El film del británico Neil Marshall muestra su mejor faceta en el refinado trabajo visual debido a la estupenda fotografía de Sam McCurdy, que contrapone la imponencia de los bosques, las caídas de agua, los ríos torrentosos y las montañas, con la profunda oscuridad y rugosidad de las texturas que tapizan la cueva.
Este juego de exterior luminoso interior ominoso da el marco ideal a un relato de «suspense» de exquisitos efectos dramáticos. Estos dejan de tener la misma trascendencia cuando del terror cotidiano de la naturaleza en estado primitivo y el deterioro de las relaciones entre las amigas, envenenadas por el recelo mutuo y el sálvese quien pueda, Marshall pasa a jugar con el elemento sobrenatural a través de esas horribles criaturas afectas a la carne humana y animal, y de las que no se explica el origen.

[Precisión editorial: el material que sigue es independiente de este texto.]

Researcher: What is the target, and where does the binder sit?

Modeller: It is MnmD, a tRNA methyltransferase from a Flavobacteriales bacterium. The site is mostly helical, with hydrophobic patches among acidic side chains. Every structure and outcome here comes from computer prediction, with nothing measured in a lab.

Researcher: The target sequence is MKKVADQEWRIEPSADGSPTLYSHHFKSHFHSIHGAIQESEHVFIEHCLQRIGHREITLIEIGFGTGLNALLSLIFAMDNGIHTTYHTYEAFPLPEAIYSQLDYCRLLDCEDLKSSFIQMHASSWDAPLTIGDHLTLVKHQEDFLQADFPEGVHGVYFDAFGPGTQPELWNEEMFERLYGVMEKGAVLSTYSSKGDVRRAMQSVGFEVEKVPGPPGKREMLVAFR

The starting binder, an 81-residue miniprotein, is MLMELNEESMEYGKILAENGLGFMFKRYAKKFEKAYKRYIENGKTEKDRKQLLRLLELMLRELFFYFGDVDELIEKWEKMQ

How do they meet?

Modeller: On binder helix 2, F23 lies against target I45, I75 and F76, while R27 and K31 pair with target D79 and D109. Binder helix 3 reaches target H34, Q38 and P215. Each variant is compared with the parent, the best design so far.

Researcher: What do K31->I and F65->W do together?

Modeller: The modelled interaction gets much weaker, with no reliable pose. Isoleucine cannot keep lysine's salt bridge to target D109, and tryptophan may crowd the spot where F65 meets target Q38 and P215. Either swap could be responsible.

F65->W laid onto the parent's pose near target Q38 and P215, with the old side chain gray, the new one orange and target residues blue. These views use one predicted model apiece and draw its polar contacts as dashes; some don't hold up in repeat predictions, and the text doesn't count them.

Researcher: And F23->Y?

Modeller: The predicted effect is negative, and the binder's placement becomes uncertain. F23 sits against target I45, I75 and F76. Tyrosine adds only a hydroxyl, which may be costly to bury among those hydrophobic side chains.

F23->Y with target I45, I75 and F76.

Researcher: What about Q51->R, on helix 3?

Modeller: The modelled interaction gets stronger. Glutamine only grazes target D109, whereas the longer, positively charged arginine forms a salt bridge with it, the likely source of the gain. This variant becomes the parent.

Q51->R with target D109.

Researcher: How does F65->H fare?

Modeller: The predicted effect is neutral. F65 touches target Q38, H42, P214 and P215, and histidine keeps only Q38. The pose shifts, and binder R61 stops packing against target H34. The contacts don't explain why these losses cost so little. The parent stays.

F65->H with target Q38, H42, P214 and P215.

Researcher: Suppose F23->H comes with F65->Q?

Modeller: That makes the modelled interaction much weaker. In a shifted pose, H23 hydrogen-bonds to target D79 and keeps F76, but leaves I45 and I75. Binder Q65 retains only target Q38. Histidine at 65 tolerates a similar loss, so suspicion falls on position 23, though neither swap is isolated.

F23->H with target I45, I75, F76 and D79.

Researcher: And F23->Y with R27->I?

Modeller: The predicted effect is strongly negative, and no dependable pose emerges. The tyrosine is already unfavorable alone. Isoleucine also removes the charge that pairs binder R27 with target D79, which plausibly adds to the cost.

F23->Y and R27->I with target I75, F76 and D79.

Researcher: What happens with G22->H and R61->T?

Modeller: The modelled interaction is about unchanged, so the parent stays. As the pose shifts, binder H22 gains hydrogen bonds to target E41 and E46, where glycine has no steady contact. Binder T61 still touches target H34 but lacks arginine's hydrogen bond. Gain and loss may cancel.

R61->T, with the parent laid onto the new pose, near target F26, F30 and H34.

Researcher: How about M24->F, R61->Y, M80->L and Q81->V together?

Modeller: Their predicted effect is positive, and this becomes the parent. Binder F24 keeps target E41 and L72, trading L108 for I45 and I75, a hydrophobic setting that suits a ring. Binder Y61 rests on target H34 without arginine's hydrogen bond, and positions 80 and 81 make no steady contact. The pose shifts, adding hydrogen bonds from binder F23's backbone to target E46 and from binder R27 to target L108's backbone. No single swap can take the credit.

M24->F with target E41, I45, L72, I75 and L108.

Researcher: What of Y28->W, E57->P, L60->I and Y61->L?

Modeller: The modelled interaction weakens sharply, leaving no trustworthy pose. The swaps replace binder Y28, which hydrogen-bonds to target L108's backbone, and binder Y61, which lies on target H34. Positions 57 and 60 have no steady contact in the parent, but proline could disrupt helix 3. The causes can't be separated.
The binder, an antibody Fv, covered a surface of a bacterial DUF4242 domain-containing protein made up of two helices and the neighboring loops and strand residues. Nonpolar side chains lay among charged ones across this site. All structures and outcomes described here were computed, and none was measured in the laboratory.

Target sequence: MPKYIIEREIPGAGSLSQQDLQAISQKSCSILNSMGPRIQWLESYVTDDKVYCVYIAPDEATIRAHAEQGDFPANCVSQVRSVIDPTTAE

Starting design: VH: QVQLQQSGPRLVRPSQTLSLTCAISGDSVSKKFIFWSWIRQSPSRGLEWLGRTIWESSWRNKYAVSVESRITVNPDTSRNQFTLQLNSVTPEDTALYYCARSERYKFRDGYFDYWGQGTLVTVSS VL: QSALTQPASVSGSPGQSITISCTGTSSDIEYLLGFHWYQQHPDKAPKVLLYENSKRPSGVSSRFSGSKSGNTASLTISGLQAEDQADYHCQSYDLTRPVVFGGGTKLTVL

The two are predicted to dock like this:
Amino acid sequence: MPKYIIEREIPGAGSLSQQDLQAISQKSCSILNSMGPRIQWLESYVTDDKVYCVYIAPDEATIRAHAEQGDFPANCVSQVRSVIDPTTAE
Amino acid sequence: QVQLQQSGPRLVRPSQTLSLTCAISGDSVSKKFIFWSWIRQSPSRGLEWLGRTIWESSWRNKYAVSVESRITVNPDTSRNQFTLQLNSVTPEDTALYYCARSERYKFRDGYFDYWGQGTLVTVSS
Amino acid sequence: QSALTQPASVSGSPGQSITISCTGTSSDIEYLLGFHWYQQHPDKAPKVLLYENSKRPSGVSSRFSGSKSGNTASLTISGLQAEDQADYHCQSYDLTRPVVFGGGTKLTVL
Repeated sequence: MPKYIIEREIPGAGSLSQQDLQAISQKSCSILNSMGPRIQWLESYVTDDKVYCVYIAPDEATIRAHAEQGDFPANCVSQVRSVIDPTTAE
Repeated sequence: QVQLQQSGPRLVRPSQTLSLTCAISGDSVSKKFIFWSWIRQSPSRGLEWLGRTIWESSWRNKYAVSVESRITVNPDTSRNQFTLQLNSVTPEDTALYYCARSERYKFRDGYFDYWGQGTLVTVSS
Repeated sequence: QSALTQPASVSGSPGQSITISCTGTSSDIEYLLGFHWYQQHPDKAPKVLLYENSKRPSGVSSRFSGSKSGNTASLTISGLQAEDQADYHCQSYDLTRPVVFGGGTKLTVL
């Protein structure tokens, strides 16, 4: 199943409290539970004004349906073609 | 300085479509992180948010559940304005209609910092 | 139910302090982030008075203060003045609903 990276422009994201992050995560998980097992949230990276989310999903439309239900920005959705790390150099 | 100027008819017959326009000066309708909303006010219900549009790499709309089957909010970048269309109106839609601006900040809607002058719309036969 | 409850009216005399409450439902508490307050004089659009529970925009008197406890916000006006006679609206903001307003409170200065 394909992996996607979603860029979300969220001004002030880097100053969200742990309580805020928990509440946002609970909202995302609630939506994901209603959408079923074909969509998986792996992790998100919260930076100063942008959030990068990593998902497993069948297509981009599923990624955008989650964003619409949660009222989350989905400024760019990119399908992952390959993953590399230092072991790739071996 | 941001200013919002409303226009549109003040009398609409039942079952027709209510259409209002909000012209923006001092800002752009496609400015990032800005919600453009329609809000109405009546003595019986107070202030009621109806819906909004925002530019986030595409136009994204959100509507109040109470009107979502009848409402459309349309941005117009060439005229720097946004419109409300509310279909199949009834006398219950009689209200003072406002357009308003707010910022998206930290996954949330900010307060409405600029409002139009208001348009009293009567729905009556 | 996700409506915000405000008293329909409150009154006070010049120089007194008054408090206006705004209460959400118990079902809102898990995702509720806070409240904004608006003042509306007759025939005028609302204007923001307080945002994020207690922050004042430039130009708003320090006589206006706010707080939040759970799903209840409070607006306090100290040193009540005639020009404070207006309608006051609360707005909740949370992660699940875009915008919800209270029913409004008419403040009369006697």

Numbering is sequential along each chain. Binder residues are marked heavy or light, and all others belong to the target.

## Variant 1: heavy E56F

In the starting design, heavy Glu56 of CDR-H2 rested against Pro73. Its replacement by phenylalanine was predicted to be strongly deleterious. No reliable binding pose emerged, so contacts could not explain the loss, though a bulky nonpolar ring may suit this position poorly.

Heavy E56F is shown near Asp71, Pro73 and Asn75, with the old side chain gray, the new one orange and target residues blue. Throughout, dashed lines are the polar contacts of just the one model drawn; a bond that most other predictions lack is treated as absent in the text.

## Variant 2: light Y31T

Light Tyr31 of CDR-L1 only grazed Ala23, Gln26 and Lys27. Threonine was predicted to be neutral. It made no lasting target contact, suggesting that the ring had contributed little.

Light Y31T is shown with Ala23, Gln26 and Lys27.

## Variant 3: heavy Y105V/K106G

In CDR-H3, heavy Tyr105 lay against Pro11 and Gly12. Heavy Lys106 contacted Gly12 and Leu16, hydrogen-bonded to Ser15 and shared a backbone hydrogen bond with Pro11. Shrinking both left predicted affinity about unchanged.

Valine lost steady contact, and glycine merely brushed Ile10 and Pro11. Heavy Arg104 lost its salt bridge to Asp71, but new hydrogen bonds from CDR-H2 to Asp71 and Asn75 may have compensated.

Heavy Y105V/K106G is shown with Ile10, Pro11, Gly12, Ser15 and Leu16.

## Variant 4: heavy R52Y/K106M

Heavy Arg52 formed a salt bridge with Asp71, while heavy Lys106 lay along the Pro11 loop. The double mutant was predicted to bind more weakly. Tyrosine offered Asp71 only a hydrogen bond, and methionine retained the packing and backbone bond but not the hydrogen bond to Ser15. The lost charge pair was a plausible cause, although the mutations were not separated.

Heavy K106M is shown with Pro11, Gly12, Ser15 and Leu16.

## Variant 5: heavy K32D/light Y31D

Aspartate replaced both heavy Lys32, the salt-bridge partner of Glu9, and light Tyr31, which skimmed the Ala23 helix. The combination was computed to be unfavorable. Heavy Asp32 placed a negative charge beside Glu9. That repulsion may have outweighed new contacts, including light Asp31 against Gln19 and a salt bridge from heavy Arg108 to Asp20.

Aún así la película respira tensión y fobia, por momentos de una fuerza arrolladora.
Quizá hasta podría hacerse una consideración bíblica de este «descenso», ya que frente a algunas culpas que salen a relucir entre el grupo femenino, el horror que sobreviene bien puede interpretarse como una caída en el infierno de estas mujeres que llevadas a una situación límite, actúan como animales tratando de salvar el pellejo.
No parece haber sido ésa, sin embargo, la intención de Neil Marshall al construir su film: según él mismo ha declarado, se divirtió permanentemente en el rodaje y la creación de los repugnantes «crawlers» lo llenó de placer. El mismo que sentirán, sin duda, los aficionados al cine de terror cuando vean «El descenso», que con su bajo presupuesto y con un cast casi desconocido, logrará sacudirlos en sus butacas.